Emily Atkin: You mention your advocacy for democracy. That's how probably most of our readers know you. I think it might be surprising for some of them to see you make the jump to a climate change organization.

But we did our research: we know that you interned at the EPA in the 90s, wrote your senior thesis on environmental justice, have produced reports about climate change and climate policy obstruction, and it seems like you also have personal experience with climate change, with your parents’ church being the local shelter after Hurricane Katrina.

So I'm wondering, how has your understanding of climate change shifted through all of that experience working on climate change? What has really been the trajectory for you to get here?

Stacey Abrams: I've never seen a division in my interest in climate action, my fight for democracy, my engagement in voter protection, and the work I do in my daily life. I want people's lives to be better. I believe in abundance. I believe that we should have the ability to make choices that improve who we are and improve what we want.

When you don't have the ability to make decisions because you don't have the resources; because you live in a community that has been zoned in such a way that breathing is a luxury, and not a given; when you don't have the ability to escape a natural disaster because your community has been under-resourced— those are not simply existential issues, they're also democracy issues, and climate action is part and parcel of this conversation.

I grew up on the Gulf of Mexico, in Gulfport, Mississippi. Moved to Georgia, came of age here. My parents then returned to Mississippi, where they were pastors, and my mother's church in Hurricane Katrina was ground zero for recovery for what were called “bedroom communities” to the Gulf Coasts. They were communities that were decimated, but because they weren't on the coast—because they weren't directly tied to the more popular and wealthier parts of the state—they were left out and left behind.

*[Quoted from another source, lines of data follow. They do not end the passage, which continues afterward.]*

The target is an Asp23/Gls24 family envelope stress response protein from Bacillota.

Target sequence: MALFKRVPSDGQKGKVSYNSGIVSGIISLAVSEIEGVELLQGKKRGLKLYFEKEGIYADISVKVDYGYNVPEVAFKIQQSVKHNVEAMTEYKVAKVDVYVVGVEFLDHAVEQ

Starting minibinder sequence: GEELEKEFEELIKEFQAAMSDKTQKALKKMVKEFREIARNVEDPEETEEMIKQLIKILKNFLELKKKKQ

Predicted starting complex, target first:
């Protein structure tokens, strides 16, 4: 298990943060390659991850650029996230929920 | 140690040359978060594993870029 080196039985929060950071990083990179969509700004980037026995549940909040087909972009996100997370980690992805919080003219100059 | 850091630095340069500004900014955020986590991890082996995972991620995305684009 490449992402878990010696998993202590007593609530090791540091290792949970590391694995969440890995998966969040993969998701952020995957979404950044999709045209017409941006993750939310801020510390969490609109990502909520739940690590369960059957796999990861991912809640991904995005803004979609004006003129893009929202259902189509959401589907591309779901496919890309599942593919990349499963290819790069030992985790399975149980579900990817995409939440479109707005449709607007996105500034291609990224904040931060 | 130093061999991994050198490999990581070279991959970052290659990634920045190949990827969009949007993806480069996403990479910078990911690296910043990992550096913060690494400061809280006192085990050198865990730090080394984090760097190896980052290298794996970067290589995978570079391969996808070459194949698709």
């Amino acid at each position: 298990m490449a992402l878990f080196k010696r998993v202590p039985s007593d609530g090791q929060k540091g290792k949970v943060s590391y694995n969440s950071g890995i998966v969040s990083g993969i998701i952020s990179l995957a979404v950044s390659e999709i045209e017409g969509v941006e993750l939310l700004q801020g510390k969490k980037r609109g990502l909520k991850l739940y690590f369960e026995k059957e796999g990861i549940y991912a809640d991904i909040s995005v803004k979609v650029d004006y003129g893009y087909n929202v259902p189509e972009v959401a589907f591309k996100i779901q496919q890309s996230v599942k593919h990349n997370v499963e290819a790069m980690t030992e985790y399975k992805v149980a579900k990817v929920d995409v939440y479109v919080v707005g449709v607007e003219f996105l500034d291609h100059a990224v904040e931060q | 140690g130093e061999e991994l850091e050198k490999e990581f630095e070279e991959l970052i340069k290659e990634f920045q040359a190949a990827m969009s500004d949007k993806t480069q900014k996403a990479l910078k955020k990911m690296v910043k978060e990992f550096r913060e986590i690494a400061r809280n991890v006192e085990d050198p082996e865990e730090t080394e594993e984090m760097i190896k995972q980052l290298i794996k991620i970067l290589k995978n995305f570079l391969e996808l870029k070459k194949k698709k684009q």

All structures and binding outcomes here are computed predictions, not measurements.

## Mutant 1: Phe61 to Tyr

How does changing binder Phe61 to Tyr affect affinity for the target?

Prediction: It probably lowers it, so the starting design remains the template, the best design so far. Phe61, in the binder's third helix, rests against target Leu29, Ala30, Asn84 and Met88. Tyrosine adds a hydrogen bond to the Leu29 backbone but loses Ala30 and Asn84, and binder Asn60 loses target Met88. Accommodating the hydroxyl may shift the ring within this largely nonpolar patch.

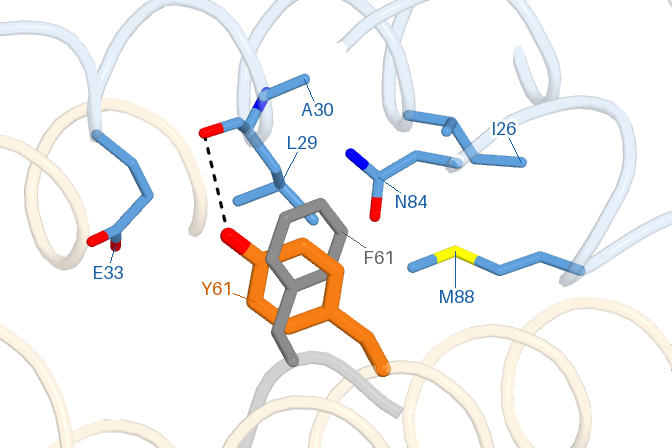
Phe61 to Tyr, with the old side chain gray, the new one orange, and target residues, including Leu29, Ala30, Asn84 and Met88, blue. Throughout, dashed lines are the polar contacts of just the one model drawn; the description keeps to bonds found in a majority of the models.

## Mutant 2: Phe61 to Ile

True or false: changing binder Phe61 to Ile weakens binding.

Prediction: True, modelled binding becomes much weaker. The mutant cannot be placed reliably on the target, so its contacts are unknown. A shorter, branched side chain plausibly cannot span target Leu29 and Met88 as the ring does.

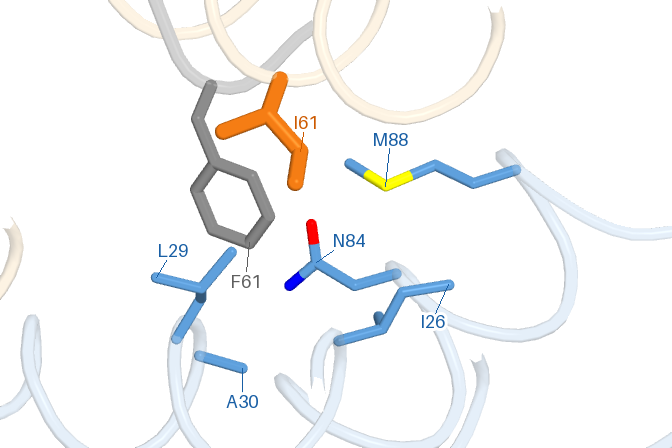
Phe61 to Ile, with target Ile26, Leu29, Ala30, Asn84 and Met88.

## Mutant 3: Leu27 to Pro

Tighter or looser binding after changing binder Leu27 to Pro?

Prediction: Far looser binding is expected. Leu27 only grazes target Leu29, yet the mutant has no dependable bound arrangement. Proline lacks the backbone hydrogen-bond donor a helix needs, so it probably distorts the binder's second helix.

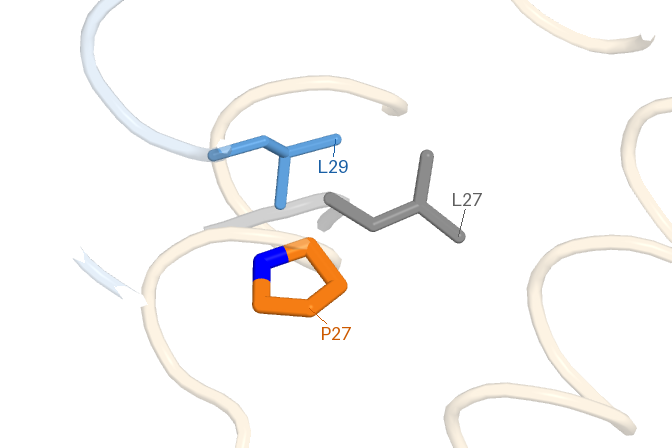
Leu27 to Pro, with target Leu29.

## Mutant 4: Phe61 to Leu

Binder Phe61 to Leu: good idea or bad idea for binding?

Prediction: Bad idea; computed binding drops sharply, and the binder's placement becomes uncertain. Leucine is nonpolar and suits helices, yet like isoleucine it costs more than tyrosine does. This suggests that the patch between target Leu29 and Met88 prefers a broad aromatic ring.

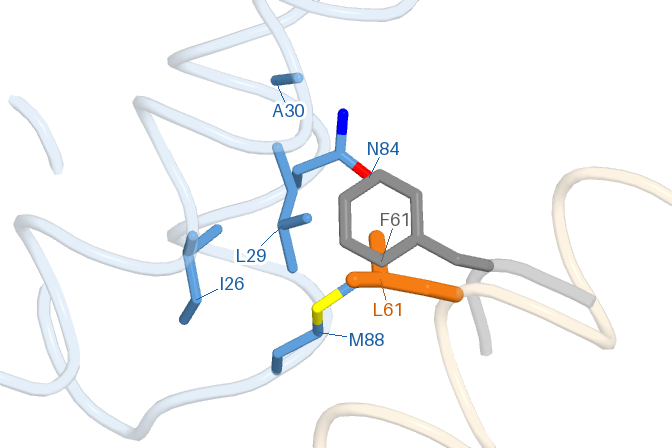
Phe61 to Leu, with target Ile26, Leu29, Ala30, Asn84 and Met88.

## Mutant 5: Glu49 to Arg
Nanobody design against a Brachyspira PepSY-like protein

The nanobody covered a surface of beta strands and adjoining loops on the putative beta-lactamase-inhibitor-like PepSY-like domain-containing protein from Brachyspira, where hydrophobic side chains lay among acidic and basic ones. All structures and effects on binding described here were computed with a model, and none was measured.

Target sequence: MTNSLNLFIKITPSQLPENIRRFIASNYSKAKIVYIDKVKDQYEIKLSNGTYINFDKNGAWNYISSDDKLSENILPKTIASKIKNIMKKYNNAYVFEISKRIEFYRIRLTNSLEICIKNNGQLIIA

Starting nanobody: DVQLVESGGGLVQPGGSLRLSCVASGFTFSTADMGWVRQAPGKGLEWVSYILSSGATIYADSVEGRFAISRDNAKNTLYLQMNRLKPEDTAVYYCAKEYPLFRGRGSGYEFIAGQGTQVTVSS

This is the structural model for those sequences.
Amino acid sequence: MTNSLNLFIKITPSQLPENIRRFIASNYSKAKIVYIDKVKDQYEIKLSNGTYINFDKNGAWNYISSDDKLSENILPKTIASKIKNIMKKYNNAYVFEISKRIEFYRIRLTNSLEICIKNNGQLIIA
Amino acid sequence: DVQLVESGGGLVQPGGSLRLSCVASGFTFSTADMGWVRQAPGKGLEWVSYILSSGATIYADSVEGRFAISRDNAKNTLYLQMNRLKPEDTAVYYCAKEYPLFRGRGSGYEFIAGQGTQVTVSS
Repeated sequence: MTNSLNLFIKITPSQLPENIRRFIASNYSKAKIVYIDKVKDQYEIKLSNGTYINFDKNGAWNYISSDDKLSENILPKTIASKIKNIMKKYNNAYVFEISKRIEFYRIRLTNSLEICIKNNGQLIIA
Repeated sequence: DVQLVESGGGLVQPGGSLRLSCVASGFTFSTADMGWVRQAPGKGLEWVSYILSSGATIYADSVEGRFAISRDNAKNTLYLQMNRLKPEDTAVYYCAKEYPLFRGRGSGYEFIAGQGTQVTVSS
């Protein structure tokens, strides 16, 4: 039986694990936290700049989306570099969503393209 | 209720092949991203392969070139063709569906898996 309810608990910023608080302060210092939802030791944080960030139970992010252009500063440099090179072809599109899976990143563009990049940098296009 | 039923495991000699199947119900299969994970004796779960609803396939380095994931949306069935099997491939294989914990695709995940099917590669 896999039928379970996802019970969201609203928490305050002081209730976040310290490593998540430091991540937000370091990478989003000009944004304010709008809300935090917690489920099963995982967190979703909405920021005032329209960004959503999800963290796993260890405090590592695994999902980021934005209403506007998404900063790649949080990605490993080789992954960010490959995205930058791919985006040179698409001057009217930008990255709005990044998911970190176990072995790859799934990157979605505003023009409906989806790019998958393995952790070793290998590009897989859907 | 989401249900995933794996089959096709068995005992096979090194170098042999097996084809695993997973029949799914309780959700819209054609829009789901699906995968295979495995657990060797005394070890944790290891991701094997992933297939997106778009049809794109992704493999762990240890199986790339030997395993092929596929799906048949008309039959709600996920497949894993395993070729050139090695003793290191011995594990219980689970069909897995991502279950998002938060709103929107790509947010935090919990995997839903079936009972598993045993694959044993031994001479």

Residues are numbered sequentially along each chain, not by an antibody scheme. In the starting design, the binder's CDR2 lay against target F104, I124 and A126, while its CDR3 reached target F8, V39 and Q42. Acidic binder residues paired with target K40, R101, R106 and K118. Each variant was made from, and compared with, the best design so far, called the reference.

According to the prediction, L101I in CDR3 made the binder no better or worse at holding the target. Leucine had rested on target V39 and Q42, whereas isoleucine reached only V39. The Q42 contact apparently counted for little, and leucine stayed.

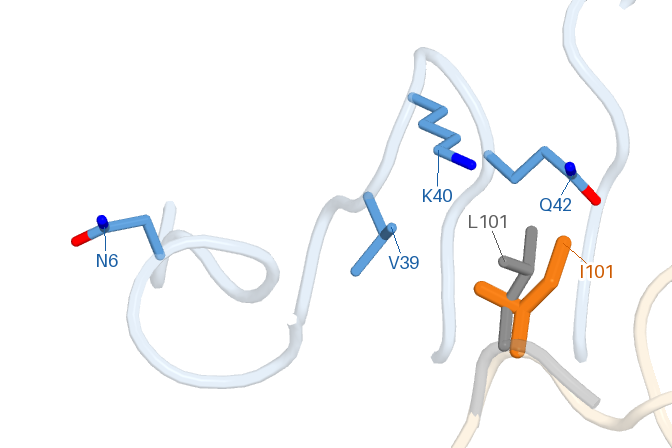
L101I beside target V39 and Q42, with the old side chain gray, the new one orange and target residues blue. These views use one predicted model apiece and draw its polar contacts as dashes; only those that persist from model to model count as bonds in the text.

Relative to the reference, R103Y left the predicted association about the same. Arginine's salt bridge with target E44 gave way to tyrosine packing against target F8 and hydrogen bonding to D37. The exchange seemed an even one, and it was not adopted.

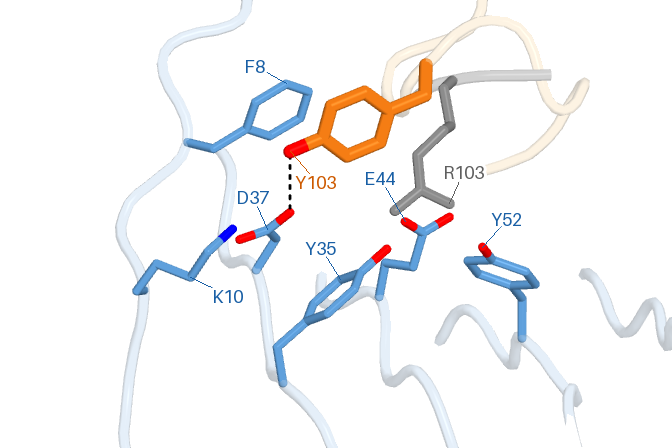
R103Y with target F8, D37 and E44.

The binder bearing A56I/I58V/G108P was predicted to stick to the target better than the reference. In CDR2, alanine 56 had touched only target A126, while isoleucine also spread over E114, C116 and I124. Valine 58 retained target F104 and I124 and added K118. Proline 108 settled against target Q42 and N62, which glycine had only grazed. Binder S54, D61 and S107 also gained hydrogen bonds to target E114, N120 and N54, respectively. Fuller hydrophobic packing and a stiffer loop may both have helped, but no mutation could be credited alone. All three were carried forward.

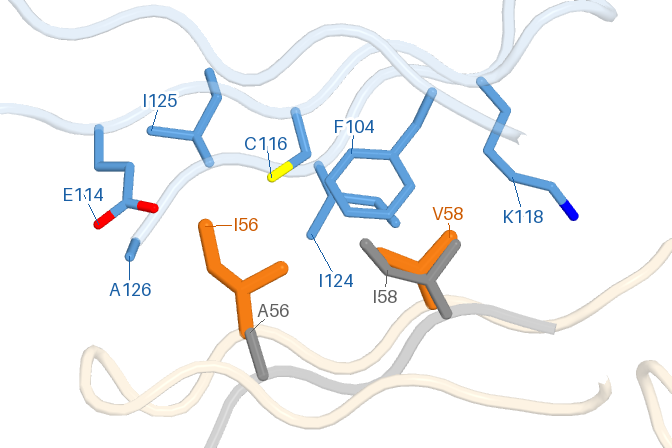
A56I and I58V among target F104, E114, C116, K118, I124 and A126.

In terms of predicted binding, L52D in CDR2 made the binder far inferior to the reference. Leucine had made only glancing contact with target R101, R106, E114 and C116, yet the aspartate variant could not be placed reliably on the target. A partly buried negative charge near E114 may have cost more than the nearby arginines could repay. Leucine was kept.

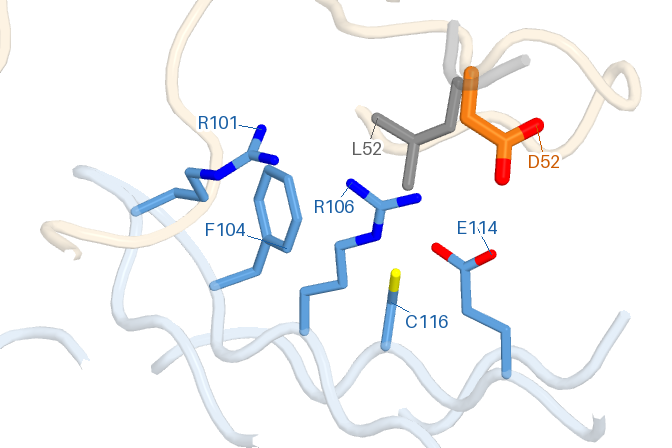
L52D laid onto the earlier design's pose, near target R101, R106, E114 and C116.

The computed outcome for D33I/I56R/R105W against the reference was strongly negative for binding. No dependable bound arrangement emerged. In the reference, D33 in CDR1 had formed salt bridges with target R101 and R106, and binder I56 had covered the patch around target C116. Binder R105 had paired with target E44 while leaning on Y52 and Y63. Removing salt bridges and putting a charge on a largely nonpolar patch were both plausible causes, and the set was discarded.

I watched in real time as my parents tried to mitigate that distance: Not just the physical distance, but the distance from resources, because they couldn't escape. They couldn't leave when the call came out because they didn't have the resources to do so. We're going to see that happen more and more frequently across this country, and we are going to see more and more people have to make sharp, hard choices. I want to make those choices easier. I want to make them accessible and real. And one of the ways you do that is by reducing the cost for making those decisions.

Emily Atkin: I think that's a really good segue into Arielle’s questions, actually.

Arielle Samuelson: Yes. I am a bit of a data nerd, so I went on the Rewiring America site and used the Inflation Reduction Act calculator to see how much I could save if I switched to electric.

What really struck me is that rebates for items like an electric cars, for a new one, are $7,500. For a used car, it’s only $4,000. Whereas the full price for the item is somewhere between $30,000 and $40,000. And that's before you add in a charging station, and things like the fees that some states are now charging just to switch to renewable energy.

So my question is, can you really promise affordability for these families without additional policy changes? And in general, is it reasonable to assume a low-income family can afford these upgrades?